United States - Energy and power



The United States is the world's leading energy producer and consumer. With about 4.6% of the world's population, the United States consumed 24.3% of the world's energy in 1995. In 2002, US coal production was an estimated 1.98 billion short tons. Natural gas production was 552 billion cu m (19.5 trillion cu ft); oil production was 8.1 million barrels per day in the first nine months of 2002. Conventional thermal sources provided the greatest share of energy consumed in 2001: coal supplied 23%, natural gas 23%, and petroleum 39%. The rest was supplied by nuclear power, hydroelectric power, and renewable energy sources including geothermal, wind, photovoltaic, and wood and waste. Increased use of natural gas was the most spectacular development in the commercial marketing of fuel after World War II (1939–45); between 1950 and the peak in 1975, its share of total US energy production doubled from 20% to 40%; since then, production has stabilized at just under 30%.

Mineral fuel production in the United States dates to the early 1800s; by 1810–19 US coal production was about 230,000 tons, and fuelwood production equivalent to 26 million tons of coal. In 1854, a refinery opened in Brooklyn, New York, to process shale and coal to kerosene. In 1859, the United States recorded its first oil production, and in 1870, John D. Rockefeller established the Standard Oil Company in Cleveland, Ohio; the company controlled 90% of the Western oil market from 1880 to 1910, and was split into 33 independent companies in 1911 under the Sherman Antitrust Act.

Proved reserves of crude oil totaled an estimated 22.4 billion barrels at the start of 2002. Reserves of natural gas were about 5 trillion cu m (177 trillion cu ft) at the beginning of 2002, equivalent to more than 3% of the world's proved reserves. Recoverable coal reserves amounted to 275.1 billion tons at the end of 1998 (46% anthracite and bituminous), more than 20% of the world's total. The 1973 Arab oil embargo and subsequent fuel shortages prompted a host of governmental measures aimed at increasing development of oil and gas resources, including an easing of restrictions on oil drilling on the continental shelf. Since the mid-1980s, net petroleum imports have risen from 4.29 million barrels per day in 1985 to 10.3 million barrels daily in 2002, exceeding the record level of 8.56 million barrels per day set in 1977.

In 2000, public utilities and private industrial plants generated 3,802 billion kWh of electricity, of which 70.8% was from fossil fuels, 7.2% from hydropower, 19.8% from nuclear power, and 2.2% from other sources. Conventional steam and internal combustion plants produced most of the electricity. Coal accounted for 60% of generation by public utilities, nuclear power 20%, natural gas 10%, hydroelectricity 7%, oil 3%, and other sources less than 1%. Consumption of electricity in 2000 was 3.6 trillion kWh. Installed generating capacity at electric utilities totaled 812.7 million kW in 2001.

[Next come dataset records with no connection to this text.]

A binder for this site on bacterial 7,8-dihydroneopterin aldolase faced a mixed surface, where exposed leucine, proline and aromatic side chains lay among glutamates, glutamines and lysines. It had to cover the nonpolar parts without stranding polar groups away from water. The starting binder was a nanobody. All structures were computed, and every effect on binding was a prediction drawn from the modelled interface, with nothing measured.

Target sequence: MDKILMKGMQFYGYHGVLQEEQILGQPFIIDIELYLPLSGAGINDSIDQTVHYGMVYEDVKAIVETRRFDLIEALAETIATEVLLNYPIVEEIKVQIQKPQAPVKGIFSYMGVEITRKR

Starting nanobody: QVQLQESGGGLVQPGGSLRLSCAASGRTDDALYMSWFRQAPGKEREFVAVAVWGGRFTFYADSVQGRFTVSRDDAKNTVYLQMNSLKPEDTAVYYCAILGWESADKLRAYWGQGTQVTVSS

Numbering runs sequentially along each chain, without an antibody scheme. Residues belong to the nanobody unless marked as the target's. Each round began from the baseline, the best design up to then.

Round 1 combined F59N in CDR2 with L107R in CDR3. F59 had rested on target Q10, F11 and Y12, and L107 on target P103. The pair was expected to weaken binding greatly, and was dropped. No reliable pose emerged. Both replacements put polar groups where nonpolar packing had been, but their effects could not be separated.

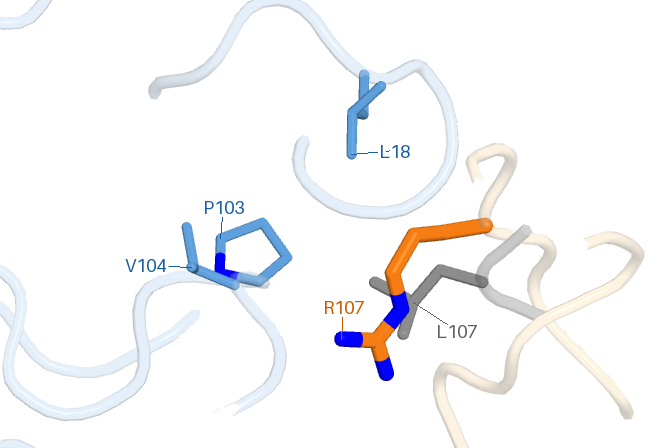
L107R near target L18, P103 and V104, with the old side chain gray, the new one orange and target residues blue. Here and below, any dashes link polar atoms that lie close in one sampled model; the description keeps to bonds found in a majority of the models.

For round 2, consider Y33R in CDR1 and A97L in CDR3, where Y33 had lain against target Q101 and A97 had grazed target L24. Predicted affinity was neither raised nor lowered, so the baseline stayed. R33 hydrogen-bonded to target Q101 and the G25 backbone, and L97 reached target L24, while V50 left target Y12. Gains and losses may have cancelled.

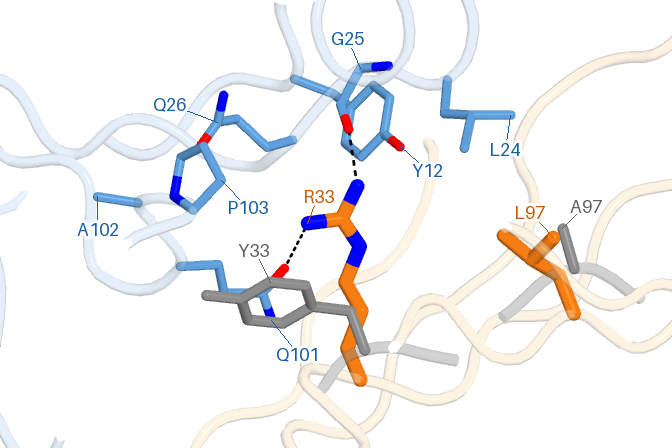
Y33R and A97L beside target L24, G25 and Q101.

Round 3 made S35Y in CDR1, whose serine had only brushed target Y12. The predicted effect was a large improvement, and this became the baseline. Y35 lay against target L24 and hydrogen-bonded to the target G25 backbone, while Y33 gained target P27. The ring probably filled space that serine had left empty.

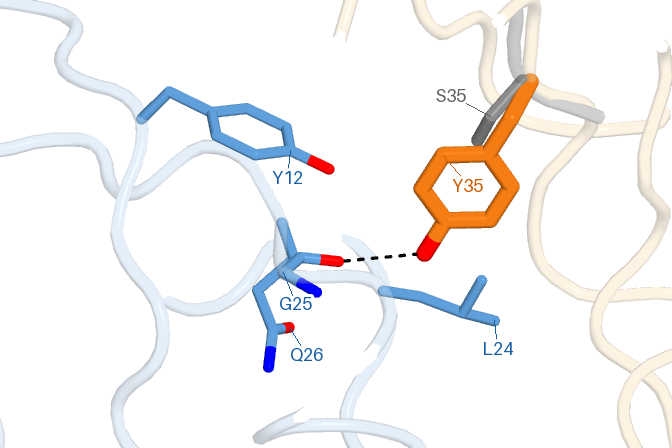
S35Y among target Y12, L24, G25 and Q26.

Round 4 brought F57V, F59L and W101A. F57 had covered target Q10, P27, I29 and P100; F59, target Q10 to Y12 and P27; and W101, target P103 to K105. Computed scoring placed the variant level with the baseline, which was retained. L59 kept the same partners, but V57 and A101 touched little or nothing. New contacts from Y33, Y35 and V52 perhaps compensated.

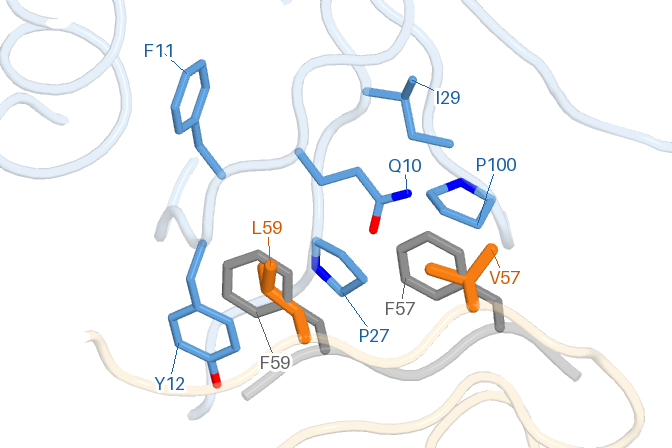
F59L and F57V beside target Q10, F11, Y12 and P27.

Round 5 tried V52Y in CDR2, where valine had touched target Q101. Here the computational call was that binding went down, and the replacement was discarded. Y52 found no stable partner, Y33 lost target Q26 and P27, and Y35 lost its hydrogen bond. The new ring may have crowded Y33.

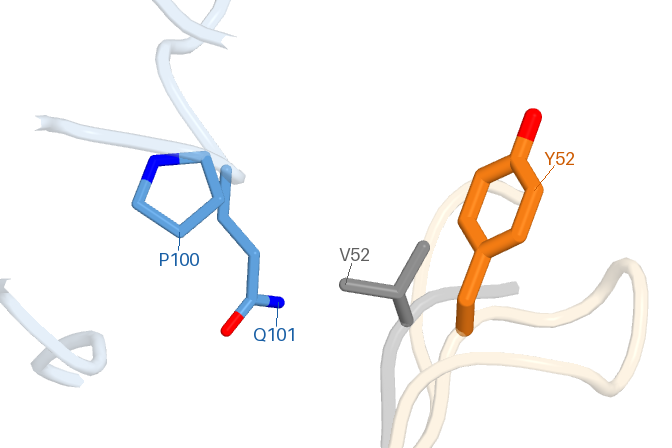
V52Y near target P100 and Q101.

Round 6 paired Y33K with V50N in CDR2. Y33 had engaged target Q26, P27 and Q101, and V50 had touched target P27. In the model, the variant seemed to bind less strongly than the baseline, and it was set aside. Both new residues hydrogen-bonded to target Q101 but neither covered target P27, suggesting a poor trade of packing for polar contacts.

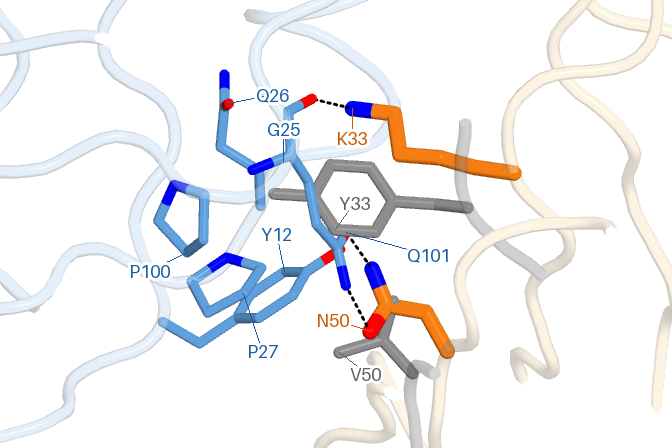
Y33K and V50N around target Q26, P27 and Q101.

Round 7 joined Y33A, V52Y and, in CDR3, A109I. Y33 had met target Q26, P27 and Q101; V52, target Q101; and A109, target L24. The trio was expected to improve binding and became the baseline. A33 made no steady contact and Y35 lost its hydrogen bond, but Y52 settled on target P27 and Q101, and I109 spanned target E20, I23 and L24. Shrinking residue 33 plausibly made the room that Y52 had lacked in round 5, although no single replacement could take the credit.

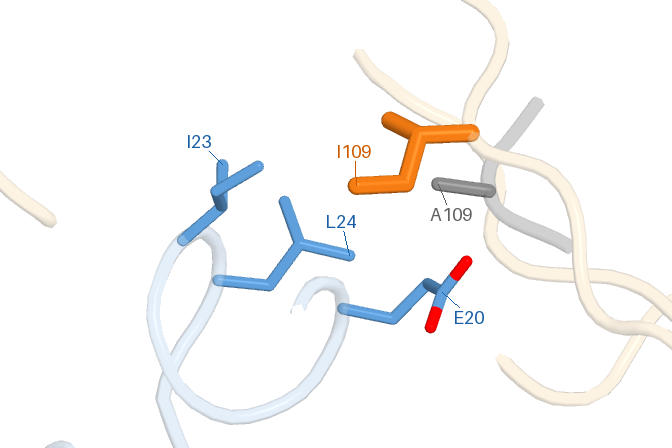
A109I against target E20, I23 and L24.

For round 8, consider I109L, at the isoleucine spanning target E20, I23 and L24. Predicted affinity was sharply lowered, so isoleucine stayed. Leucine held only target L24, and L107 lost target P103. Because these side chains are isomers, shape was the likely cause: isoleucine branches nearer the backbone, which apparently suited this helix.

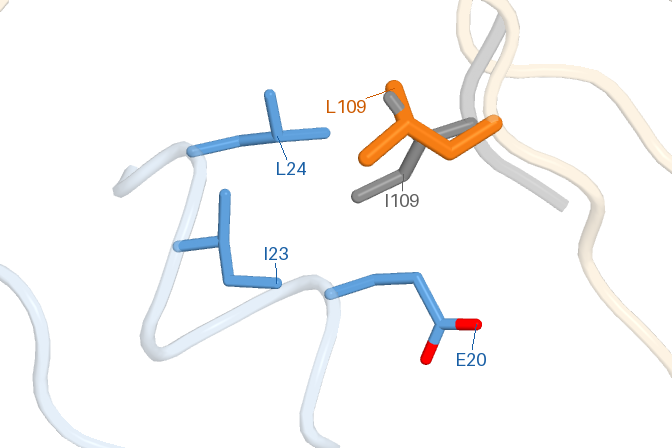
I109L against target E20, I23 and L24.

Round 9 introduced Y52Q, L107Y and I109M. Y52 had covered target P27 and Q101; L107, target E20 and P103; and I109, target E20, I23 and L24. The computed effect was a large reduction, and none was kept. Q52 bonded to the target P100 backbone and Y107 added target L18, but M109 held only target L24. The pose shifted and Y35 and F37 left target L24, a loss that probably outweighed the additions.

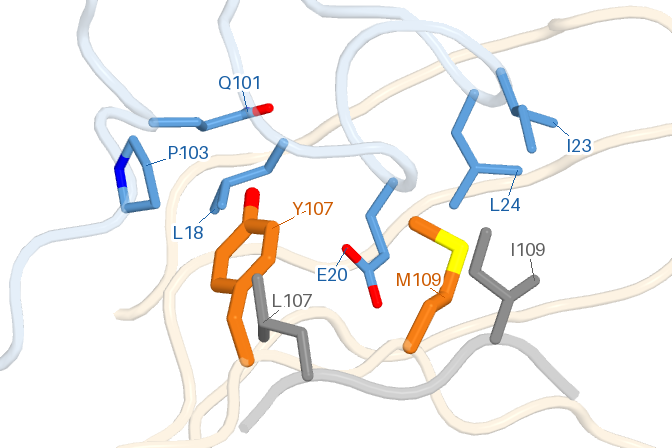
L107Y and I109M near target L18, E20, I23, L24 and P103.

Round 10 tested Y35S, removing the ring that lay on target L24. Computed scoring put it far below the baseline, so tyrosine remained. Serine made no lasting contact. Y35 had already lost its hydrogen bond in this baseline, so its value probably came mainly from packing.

In 1957 the nuclear portion of domestic electricity generation accounted for less than 0.05% of the nation's total. By the mid-1990s it represented about 20% and, after a decline in the late 1990s, reached a similar level again in 2001, when nuclear power generation hit a record 769 billion kWh. The number of operable nuclear power units peaked at 112 units in 1990 but had declined to 104 by 2002. In 2000 the Nuclear Regulatory Commission granted its first-ever renewal of a nuclear facility's operating license, sending a positive message to the nuclear power industry, whose future had been in doubt since the 1980s due to cost and safety problems. In July 2002 the US Congress approved the creation of a permanent nuclear waste disposal site at Yucca Mountain, Nevada.

During the 1980s, increasing attention was focused on the development of solar power, synthetic fuels, geothermal resources, and other energy technologies. Such energy conservation measures as mandatory automobile fuel-efficiency standards and tax incentives for home insulation were promoted by the federal government, which also decontrolled oil and gas prices in the expectation that a rise in domestic costs to world-market levels would provide a powerful economic incentive for consumers to conserve fuel. In 2001 the United States had 1,694 MW of installed wind power.